## [WHAT TO DO]
Reproduce the records below exactly as they appear, omitting any pictures they contain.

[Records from a dataset]

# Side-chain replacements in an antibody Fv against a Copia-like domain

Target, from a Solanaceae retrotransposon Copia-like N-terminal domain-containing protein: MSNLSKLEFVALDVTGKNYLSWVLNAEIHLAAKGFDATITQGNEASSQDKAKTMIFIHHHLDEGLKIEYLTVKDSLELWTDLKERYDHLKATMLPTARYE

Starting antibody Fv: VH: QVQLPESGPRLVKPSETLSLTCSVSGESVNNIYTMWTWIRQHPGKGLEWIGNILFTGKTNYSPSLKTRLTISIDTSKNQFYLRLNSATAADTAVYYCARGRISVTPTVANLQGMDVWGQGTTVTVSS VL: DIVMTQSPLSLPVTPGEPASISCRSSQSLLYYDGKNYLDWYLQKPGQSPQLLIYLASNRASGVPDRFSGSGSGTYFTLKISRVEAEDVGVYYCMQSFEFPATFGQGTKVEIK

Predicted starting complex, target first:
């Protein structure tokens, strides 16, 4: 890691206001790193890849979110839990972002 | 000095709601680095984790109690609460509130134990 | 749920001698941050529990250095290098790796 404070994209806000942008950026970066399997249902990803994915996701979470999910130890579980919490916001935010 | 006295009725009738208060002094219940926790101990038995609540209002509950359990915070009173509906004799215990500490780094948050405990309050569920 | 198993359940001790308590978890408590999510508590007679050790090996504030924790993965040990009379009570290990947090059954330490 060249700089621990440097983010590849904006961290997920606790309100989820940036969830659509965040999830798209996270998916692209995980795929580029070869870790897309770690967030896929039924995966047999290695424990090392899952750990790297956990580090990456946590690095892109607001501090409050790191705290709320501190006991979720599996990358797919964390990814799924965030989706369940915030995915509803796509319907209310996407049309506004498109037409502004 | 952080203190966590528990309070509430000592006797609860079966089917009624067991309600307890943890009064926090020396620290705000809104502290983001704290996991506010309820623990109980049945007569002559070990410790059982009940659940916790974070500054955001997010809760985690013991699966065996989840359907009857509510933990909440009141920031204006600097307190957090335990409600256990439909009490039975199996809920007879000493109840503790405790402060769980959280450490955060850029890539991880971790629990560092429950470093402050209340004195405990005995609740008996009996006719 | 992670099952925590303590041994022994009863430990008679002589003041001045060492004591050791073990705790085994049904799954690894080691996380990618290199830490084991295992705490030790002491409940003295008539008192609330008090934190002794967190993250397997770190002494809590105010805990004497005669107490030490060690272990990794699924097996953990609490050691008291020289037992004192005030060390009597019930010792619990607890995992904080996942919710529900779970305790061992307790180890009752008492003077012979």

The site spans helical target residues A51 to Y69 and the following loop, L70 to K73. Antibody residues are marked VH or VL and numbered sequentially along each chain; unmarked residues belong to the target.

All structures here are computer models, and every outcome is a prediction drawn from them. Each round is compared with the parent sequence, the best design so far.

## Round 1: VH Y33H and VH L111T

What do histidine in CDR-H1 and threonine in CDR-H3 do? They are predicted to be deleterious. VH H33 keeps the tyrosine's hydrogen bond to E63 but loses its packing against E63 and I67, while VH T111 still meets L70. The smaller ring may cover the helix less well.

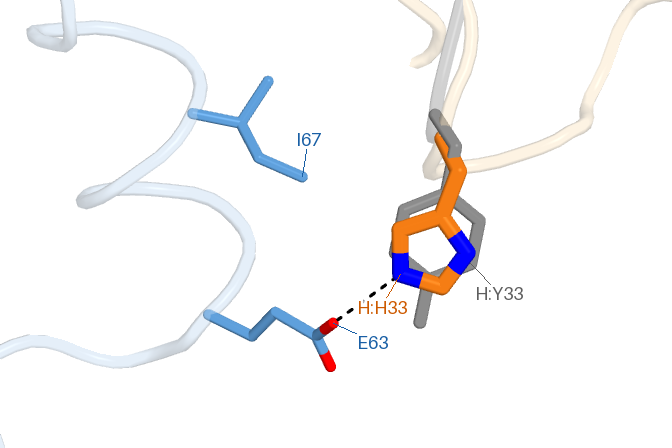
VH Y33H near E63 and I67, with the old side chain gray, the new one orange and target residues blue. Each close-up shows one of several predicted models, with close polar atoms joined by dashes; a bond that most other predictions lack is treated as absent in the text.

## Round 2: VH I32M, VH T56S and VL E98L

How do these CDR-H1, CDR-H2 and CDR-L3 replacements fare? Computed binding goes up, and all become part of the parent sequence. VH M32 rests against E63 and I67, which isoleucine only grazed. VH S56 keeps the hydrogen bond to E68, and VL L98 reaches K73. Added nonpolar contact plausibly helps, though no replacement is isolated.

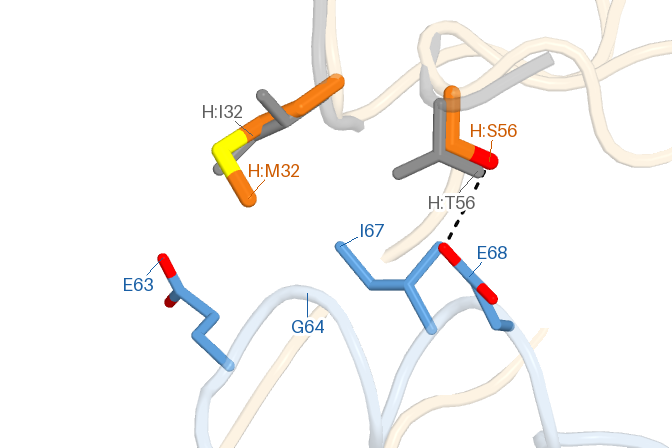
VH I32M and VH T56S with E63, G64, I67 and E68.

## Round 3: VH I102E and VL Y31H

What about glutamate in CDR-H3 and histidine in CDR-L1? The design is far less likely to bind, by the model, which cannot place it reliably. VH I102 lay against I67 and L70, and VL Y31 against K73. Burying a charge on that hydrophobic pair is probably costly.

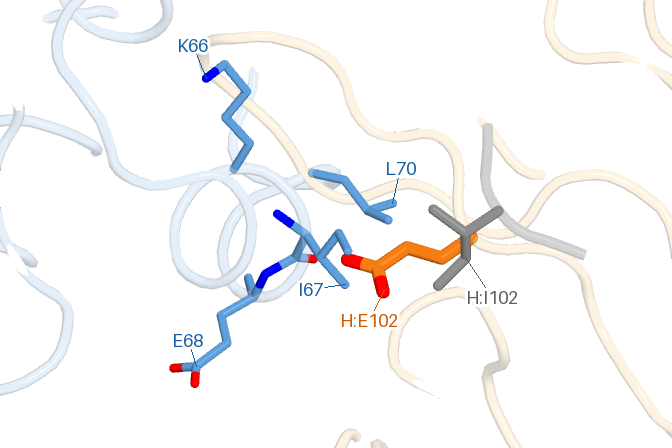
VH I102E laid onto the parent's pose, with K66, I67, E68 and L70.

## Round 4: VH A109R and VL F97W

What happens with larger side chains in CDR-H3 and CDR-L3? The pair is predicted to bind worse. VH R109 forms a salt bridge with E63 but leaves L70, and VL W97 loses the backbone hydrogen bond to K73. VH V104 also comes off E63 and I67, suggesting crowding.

## [RESPONSE TO THIS EXERCISE]
# Side-chain replacements in an antibody Fv against a Copia-like domain

Target, from a Solanaceae retrotransposon Copia-like N-terminal domain-containing protein: MSNLSKLEFVALDVTGKNYLSWVLNAEIHLAAKGFDATITQGNEASSQDKAKTMIFIHHHLDEGLKIEYLTVKDSLELWTDLKERYDHLKATMLPTARYE

Starting antibody Fv: VH: QVQLPESGPRLVKPSETLSLTCSVSGESVNNIYTMWTWIRQHPGKGLEWIGNILFTGKTNYSPSLKTRLTISIDTSKNQFYLRLNSATAADTAVYYCARGRISVTPTVANLQGMDVWGQGTTVTVSS VL: DIVMTQSPLSLPVTPGEPASISCRSSQSLLYYDGKNYLDWYLQKPGQSPQLLIYLASNRASGVPDRFSGSGSGTYFTLKISRVEAEDVGVYYCMQSFEFPATFGQGTKVEIK

Predicted starting complex, target first:
């Protein structure tokens, strides 16, 4: 890691206001790193890849979110839990972002 | 000095709601680095984790109690609460509130134990 | 749920001698941050529990250095290098790796 404070994209806000942008950026970066399997249902990803994915996701979470999910130890579980919490916001935010 | 006295009725009738208060002094219940926790101990038995609540209002509950359990915070009173509906004799215990500490780094948050405990309050569920 | 198993359940001790308590978890408590999510508590007679050790090996504030924790993965040990009379009570290990947090059954330490 060249700089621990440097983010590849904006961290997920606790309100989820940036969830659509965040999830798209996270998916692209995980795929580029070869870790897309770690967030896929039924995966047999290695424990090392899952750990790297956990580090990456946590690095892109607001501090409050790191705290709320501190006991979720599996990358797919964390990814799924965030989706369940915030995915509803796509319907209310996407049309506004498109037409502004 | 952080203190966590528990309070509430000592006797609860079966089917009624067991309600307890943890009064926090020396620290705000809104502290983001704290996991506010309820623990109980049945007569002559070990410790059982009940659940916790974070500054955001997010809760985690013991699966065996989840359907009857509510933990909440009141920031204006600097307190957090335990409600256990439909009490039975199996809920007879000493109840503790405790402060769980959280450490955060850029890539991880971790629990560092429950470093402050209340004195405990005995609740008996009996006719 | 992670099952925590303590041994022994009863430990008679002589003041001045060492004591050791073990705790085994049904799954690894080691996380990618290199830490084991295992705490030790002491409940003295008539008192609330008090934190002794967190993250397997770190002494809590105010805990004497005669107490030490060690272990990794699924097996953990609490050691008291020289037992004192005030060390009597019930010792619990607890995992904080996942919710529900779970305790061992307790180890009752008492003077012979």

The site spans helical target residues A51 to Y69 and the following loop, L70 to K73. Antibody residues are marked VH or VL and numbered sequentially along each chain; unmarked residues belong to the target.

All structures here are computer models, and every outcome is a prediction drawn from them. Each round is compared with the parent sequence, the best design so far.

## Round 1: VH Y33H and VH L111T

What do histidine in CDR-H1 and threonine in CDR-H3 do? They are predicted to be deleterious. VH H33 keeps the tyrosine's hydrogen bond to E63 but loses its packing against E63 and I67, while VH T111 still meets L70. The smaller ring may cover the helix less well.

VH Y33H near E63 and I67, with the old side chain gray, the new one orange and target residues blue. Each close-up shows one of several predicted models, with close polar atoms joined by dashes; a bond that most other predictions lack is treated as absent in the text.

## Round 2: VH I32M, VH T56S and VL E98L

How do these CDR-H1, CDR-H2 and CDR-L3 replacements fare? Computed binding goes up, and all become part of the parent sequence. VH M32 rests against E63 and I67, which isoleucine only grazed. VH S56 keeps the hydrogen bond to E68, and VL L98 reaches K73. Added nonpolar contact plausibly helps, though no replacement is isolated.

VH I32M and VH T56S with E63, G64, I67 and E68.

## Round 3: VH I102E and VL Y31H

What about glutamate in CDR-H3 and histidine in CDR-L1? The design is far less likely to bind, by the model, which cannot place it reliably. VH I102 lay against I67 and L70, and VL Y31 against K73. Burying a charge on that hydrophobic pair is probably costly.

VH I102E laid onto the parent's pose, with K66, I67, E68 and L70.

## Round 4: VH A109R and VL F97W

What happens with larger side chains in CDR-H3 and CDR-L3? The pair is predicted to bind worse. VH R109 forms a salt bridge with E63 but leaves L70, and VL W97 loses the backbone hydrogen bond to K73. VH V104 also comes off E63 and I67, suggesting crowding.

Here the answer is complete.